OSCAR MURILLO JOINS KURIMANZUTTO
Oscar Murillo has developed a multifaceted and inventive art practice, which constantly probes questions of collectivity and shared culture, while being fundamentally connected to the affective qualities of different materials.
Murillo’s work create a social dimension that exists at the border between performances and events. He has invited collaborators to participate in actions including walking through New York or travelling between UK cities carrying mateos (traditional papier-mâché figures made in Colombia), painting swathes of linen black in locations around the world, or holding a party for friends working in the cleaning industry in London called Serpentine Late. His nuanced projects involve others as participants, as opposed to merely viewers, and point to a perpetual curiosity into complex issues of global social and economic relations, community, and spectatorship.
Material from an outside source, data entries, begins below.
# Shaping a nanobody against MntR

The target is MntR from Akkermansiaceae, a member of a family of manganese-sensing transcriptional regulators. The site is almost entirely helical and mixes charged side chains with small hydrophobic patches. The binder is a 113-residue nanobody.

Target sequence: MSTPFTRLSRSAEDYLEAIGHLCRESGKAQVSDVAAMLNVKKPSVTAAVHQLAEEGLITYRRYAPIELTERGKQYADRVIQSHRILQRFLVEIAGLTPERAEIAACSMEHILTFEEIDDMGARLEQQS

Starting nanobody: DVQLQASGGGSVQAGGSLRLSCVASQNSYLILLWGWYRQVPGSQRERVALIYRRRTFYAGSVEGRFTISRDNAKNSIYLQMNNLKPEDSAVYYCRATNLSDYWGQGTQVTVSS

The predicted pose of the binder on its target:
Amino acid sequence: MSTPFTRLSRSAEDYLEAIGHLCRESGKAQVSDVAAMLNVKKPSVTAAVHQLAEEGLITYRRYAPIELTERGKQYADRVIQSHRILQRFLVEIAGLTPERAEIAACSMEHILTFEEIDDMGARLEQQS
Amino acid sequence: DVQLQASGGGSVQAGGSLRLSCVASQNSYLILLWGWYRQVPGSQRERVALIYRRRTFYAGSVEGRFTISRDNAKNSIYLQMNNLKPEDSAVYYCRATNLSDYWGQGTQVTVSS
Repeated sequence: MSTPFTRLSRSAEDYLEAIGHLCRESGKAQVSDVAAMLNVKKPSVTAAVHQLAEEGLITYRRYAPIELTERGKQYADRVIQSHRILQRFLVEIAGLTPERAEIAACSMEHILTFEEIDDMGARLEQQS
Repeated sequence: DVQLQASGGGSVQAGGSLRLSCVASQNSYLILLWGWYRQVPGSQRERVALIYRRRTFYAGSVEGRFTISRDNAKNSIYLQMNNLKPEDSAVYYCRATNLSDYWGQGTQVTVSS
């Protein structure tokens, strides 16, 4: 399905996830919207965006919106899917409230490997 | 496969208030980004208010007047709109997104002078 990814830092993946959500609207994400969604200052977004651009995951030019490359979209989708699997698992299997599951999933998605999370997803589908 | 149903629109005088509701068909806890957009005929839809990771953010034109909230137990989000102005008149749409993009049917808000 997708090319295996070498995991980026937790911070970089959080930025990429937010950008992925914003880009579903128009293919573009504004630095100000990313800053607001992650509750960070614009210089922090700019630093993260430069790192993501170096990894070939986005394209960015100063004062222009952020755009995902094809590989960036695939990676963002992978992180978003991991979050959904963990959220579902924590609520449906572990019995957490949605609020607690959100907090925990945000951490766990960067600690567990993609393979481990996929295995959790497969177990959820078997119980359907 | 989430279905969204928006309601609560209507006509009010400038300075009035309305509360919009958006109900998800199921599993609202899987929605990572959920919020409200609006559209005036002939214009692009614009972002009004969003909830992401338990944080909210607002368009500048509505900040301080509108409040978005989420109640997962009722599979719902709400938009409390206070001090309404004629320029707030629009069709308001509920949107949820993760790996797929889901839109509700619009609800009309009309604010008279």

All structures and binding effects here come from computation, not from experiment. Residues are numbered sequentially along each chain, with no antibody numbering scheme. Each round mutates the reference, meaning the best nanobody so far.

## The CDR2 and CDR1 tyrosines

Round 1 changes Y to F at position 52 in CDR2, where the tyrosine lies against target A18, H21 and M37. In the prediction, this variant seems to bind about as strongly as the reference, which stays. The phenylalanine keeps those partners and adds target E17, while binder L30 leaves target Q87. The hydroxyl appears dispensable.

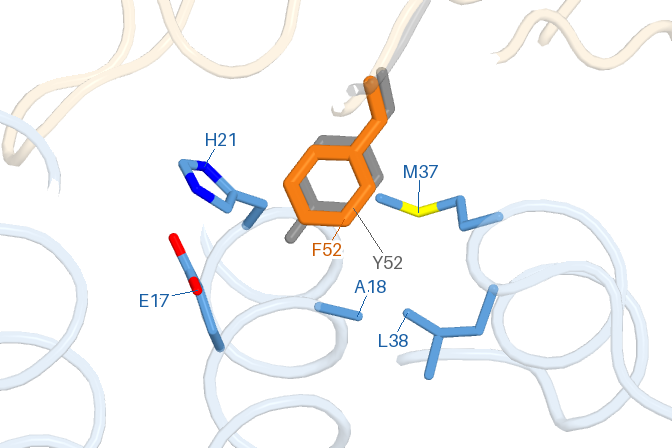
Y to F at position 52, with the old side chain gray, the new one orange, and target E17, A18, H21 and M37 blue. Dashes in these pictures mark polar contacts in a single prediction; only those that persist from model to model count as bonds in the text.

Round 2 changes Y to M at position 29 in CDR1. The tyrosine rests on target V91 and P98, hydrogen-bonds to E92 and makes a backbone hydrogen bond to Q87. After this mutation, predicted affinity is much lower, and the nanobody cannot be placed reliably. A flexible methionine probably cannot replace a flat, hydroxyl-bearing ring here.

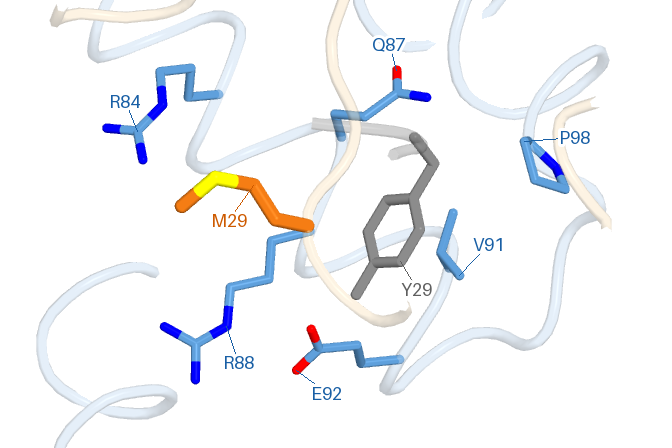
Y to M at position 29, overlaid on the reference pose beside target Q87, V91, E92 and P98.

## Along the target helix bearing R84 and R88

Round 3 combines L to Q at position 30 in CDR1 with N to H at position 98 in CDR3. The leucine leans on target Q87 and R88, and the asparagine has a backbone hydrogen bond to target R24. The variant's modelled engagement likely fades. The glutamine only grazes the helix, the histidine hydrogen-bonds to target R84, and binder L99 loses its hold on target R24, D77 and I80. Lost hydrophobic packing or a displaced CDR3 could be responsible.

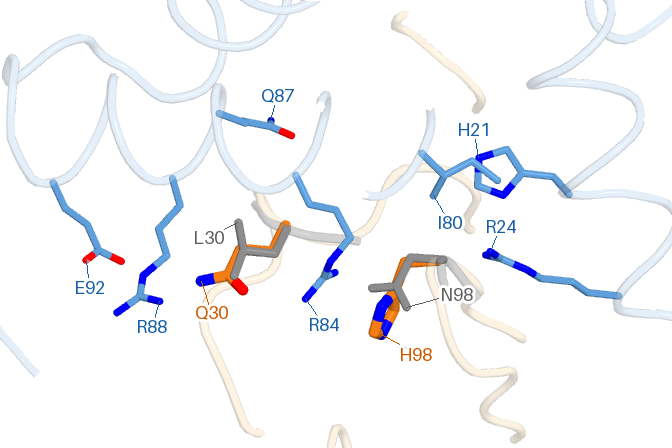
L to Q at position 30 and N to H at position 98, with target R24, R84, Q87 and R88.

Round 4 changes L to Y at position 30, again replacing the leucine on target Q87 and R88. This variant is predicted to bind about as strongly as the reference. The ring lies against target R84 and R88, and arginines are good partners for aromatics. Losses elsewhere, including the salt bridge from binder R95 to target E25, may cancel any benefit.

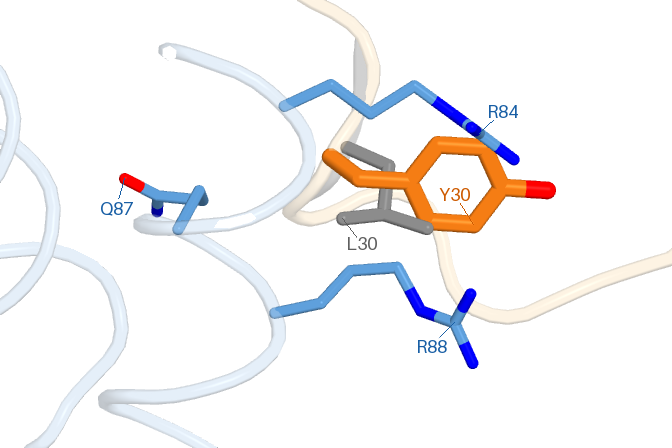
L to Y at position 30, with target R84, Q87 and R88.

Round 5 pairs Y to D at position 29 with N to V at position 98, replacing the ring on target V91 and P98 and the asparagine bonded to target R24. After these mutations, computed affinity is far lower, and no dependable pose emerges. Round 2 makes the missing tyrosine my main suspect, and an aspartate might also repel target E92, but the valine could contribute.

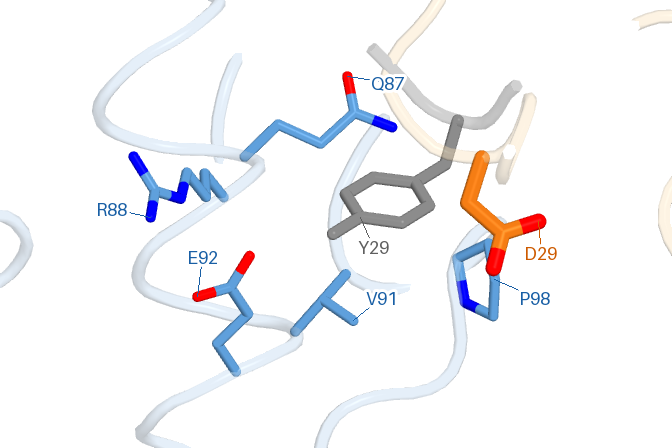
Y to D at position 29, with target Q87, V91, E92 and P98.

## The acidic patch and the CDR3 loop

Murillo possess distinct and arresting material qualities. He is known for large-scale paintings which combine fragments created at different times, in different locations and using a variety of techniques, notable for their use of expressive and energetic mark-making. The artist is also recognised for creating immersive installations, combining materials such as draped black canvas; rock-like sculptures formed of corn and clay; rusted metal bed frames; and furniture including antique church pews. These experiential and unique works, which can often be found in unusual settings, such as inside functioning churches, schools or outdoors, are testament to the artist's commitment to the affective power of material to convey complex meditations on contemporary society.
From September to December 2021, Oscar Murillo installed Ética y Estética at the church and convent of San Agustín Tekantó, in the state of Yucatán, México, where Murillo lived and worked while producing the project. Here, the artist continued his series surge, which features layered, gestural strokes in oil paint that flow horizontally across the canvas. In the works produced in Yucatán, the artist used the Maya blue, a unique bright azure blue pigment manufactured by cultures of pre-Columbian Mesoamerica from the region. Murillo consciously evokes the waterlilies by Claude Monet, executed when the artist's vision was impaired by cataracts. The artist relates impaired vision to a 'social blindness' which he perceives as pervading contemporary society.
The artist also created a reinterpretation of the traditional catholic via crucis installed on-site alongside the surge paintings. In this other series, Murillo individually responds to fourteen images hanging in the aisles of the church that depict the stages of Christ on his way to the crucifixion. His own paintings were displayed in dialogue with the original works and show abstract representations of the scenes. Murillo also intervened the ruin of the 16th century convent adjoining the church by placing oil paintings inside empty niches, directly exposing the works to the climate of the Yucatán jungle.